"Here I Am," Dolly Parton

When Dolly Parton shouts “HERE I AM!” in the song of the same name, a woman emerges from the cocoon of girlishness. You can hardly imagine a phrase sounding more powerful or meaningful. These words have physical power, especially as they come tumbling out of the painted mouth of a pretty Southern girl whose voice lilts with each syllable in an involuntary act of self-protection, concealing her intelligence with an “aw shucks,” keeping her mouth open wide, losing her own identity in that of her performing partner Porter Wagoner, trying to follow the rules of a working-class genre even as her mere appearance shattered them.
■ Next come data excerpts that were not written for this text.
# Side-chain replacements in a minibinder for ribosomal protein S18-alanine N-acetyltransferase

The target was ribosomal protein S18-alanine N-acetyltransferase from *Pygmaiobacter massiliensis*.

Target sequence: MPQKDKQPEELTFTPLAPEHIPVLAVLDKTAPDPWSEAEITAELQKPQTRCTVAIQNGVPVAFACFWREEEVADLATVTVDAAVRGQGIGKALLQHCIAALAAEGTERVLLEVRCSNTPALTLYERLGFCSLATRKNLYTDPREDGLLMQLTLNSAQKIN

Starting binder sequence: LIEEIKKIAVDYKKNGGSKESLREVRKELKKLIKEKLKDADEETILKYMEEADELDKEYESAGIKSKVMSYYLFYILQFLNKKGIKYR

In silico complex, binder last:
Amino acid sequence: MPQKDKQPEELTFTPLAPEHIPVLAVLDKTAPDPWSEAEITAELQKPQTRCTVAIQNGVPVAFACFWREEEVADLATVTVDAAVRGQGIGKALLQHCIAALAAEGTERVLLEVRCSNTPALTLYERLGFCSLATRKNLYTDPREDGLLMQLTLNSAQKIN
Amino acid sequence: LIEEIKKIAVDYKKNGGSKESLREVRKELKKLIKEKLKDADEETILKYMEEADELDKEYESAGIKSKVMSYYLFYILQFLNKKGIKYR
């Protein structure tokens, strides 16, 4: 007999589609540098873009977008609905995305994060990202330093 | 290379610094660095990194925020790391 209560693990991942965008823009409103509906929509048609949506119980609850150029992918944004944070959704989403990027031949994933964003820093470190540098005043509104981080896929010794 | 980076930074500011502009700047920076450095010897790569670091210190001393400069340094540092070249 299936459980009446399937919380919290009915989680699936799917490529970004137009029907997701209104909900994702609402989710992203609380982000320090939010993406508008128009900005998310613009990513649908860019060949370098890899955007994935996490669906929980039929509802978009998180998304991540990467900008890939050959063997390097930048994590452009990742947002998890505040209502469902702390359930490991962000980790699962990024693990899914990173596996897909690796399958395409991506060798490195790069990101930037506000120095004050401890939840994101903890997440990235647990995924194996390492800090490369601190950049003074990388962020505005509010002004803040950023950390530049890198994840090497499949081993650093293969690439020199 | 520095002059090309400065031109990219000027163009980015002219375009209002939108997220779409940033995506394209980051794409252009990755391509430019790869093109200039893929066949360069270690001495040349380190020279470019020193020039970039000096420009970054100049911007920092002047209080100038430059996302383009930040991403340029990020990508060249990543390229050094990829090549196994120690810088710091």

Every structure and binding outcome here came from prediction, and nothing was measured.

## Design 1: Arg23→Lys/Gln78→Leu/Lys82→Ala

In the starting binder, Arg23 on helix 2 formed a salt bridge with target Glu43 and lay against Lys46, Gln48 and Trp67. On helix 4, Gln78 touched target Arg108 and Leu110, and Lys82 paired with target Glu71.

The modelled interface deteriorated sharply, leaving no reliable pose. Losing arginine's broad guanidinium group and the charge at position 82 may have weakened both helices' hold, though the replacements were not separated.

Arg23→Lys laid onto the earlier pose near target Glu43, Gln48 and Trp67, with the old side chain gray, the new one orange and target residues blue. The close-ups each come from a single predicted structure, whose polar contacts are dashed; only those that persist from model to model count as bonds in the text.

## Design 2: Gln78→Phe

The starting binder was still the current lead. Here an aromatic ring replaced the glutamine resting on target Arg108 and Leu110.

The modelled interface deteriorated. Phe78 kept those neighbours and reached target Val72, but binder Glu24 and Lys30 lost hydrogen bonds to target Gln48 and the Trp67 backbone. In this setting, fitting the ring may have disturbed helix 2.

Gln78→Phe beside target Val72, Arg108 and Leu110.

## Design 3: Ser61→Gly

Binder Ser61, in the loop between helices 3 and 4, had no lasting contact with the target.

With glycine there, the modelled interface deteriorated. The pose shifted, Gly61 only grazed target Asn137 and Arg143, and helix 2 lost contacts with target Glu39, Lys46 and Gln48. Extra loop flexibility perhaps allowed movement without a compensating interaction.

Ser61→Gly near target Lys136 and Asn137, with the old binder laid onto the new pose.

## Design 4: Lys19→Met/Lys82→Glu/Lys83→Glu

“Here I Am” appears on Coat of Many Colors, Dolly’s first hit record, released in 1971. It seems a natural lead-off track — proud, assertive, bombastic — but instead it’s tucked in a cupboard as the penultimate song. And as powerful as her proclamation sounds, it’s tempered somewhat by the other lyrics, where Dolly divulges that she’s here to help and love, not to get what she wants. The patriarchy can live another day.
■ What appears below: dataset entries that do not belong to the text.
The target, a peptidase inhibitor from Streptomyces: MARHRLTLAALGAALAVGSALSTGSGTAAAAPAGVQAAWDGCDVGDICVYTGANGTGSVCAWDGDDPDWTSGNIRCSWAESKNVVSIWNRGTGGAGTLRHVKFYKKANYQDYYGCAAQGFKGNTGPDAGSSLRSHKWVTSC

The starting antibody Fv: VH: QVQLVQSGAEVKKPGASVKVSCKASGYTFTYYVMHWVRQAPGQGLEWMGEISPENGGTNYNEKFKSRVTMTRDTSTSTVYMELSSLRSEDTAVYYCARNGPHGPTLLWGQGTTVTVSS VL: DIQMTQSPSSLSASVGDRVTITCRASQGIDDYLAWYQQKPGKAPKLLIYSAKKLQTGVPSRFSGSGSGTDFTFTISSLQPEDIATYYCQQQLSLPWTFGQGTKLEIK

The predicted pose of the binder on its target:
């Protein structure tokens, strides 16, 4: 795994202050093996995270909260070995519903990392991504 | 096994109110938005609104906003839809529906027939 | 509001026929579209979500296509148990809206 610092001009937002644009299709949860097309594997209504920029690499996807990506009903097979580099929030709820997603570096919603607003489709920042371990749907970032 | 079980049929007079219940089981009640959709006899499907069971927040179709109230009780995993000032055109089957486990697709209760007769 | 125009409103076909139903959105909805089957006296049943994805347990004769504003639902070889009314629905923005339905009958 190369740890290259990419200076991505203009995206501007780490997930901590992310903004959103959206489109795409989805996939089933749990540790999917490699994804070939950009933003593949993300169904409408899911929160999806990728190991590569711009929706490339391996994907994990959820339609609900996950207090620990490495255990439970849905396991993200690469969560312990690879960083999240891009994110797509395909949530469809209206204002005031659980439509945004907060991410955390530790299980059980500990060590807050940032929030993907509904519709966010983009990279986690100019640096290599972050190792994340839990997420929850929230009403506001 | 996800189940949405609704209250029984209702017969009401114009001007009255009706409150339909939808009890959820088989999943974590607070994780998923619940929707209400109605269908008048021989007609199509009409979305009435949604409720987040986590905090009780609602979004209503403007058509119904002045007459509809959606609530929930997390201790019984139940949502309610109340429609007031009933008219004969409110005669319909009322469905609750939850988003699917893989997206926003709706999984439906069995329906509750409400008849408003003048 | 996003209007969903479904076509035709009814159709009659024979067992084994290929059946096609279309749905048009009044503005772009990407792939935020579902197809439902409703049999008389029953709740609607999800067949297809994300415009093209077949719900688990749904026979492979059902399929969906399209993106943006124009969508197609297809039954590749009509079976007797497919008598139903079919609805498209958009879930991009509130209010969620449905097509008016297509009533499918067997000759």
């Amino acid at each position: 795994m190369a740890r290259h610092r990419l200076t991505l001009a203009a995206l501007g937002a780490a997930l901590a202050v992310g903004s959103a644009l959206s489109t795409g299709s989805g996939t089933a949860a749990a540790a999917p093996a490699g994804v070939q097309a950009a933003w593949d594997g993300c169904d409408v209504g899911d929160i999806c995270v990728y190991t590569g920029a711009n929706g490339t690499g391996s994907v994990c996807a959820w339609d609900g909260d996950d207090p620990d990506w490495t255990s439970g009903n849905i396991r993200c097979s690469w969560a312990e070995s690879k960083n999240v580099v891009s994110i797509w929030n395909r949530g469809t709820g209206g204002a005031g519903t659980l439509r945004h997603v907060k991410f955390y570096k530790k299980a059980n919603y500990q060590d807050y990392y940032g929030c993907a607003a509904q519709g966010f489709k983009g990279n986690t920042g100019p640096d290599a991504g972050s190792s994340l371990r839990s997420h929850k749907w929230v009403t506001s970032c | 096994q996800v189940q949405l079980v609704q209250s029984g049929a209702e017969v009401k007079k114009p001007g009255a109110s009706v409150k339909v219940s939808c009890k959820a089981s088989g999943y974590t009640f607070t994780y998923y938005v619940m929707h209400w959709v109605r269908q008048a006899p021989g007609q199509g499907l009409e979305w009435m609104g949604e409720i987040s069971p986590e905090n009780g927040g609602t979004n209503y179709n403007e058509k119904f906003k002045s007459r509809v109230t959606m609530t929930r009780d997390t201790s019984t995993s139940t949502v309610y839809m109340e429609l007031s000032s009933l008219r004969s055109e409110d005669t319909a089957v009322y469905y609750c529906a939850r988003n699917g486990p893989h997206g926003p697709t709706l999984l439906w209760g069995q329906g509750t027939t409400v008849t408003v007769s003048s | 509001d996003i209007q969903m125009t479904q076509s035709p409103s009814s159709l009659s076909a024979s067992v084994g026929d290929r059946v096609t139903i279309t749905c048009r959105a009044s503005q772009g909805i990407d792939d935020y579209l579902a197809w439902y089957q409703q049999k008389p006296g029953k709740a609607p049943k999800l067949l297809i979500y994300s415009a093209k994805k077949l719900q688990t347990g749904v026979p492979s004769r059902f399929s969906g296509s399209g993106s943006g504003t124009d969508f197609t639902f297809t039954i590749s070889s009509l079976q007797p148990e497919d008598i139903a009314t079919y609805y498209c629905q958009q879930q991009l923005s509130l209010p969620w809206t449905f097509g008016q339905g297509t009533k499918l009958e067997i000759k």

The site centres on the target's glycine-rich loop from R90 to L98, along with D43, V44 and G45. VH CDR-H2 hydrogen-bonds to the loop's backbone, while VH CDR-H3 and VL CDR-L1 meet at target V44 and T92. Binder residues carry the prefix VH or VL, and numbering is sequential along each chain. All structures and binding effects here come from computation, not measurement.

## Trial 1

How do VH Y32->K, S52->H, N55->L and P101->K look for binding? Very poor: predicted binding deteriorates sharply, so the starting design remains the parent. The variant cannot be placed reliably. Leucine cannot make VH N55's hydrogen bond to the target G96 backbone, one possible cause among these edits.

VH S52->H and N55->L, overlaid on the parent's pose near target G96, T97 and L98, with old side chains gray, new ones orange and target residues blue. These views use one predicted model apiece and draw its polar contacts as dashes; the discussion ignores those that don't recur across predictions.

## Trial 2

But her offers to comfort and mother wither in the face of such obscenity. Look at that album cover, where an asexual child (Dolly? Joseph?) smiles without reservation clad in a drab smock of brown and blue. It mocks the title. For poor mountain folk like Dolly, many equals two. A coat of two colors, ain’t I proud? The easy shuffle of the title track finds Dolly relishing her poverty, her “patches on my britches/ holes in my shoes” as her classmates laugh at her. “I couldn’t understand it/ For I felt I was rich/ And I told them all the love my momma sewed in every stitch,” she coos, shaken with fear but not shame, because this gal has the love of momma and Jesus in the hem of her garment. Thou shall not covet, nor shall thou be ashamed.
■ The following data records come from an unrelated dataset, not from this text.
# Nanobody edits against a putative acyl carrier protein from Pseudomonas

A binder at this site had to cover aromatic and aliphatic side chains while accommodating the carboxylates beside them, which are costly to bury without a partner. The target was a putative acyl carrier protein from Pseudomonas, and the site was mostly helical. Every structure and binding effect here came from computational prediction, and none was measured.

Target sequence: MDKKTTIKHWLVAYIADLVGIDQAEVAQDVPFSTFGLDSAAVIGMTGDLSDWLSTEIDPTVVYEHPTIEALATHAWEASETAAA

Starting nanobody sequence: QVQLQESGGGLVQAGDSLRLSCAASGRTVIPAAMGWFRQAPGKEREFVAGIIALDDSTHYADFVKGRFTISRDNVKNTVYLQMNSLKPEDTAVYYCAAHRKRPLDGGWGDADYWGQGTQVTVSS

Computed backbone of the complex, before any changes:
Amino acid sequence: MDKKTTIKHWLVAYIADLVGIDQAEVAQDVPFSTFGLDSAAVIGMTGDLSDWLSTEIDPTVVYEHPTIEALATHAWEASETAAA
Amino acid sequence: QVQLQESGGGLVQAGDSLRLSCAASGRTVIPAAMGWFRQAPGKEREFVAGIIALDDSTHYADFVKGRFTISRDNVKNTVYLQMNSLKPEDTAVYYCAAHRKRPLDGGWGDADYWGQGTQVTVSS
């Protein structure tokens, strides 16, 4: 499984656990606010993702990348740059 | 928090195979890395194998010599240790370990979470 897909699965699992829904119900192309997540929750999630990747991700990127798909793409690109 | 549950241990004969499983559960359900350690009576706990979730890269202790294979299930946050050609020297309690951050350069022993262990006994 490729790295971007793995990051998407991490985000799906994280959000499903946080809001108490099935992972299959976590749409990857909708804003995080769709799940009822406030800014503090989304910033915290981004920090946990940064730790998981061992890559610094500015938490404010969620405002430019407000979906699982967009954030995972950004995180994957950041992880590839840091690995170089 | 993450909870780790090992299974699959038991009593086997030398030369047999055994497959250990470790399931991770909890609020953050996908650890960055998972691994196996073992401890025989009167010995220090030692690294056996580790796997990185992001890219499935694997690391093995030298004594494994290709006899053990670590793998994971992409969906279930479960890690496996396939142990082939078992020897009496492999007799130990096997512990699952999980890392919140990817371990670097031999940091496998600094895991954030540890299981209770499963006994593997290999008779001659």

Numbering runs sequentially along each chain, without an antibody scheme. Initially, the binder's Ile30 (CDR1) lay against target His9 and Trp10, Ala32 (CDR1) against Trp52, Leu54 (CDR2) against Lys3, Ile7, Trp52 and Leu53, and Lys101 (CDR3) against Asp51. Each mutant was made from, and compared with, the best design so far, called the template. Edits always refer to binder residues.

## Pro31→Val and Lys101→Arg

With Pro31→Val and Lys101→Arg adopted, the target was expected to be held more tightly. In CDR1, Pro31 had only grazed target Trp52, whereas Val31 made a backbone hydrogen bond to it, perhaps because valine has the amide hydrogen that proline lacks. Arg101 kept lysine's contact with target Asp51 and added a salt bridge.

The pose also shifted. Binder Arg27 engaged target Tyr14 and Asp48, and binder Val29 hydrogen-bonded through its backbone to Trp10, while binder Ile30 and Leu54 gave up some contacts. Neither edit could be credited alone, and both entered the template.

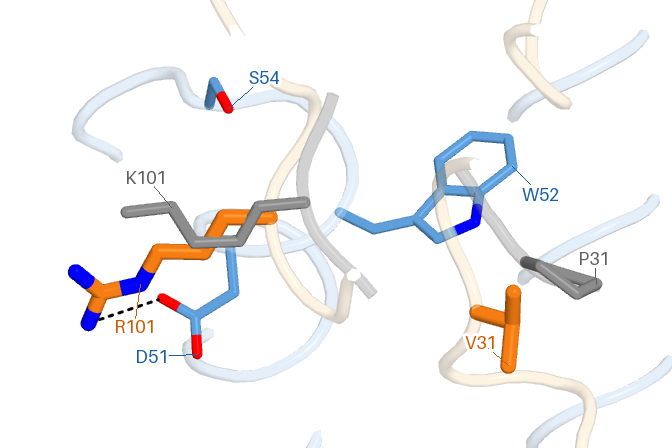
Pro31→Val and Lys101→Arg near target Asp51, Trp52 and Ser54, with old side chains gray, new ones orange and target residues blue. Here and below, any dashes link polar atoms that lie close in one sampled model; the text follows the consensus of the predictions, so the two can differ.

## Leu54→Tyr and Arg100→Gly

Within the context of the album, “Here I Am” seems less about Dolly’s self-identification as a woman and more about finding a man who will be a husband and finding a hat on which to hang her heart. But there’s an ambition in her voice — her eyes shut tight but her fists balled tighter — that no amount of homemaker dreaming can hide. This is Rosy the Riveter with two-dollar boots, hundred-dollar looks and a few thousand songs in her head. No man can quench that yearning, though many are dumb enough to try, blind to the fierceness that lurks behind those easy eyes and hungry breasts, and unable to recognize the sad sag of a smile that can never be satisfied.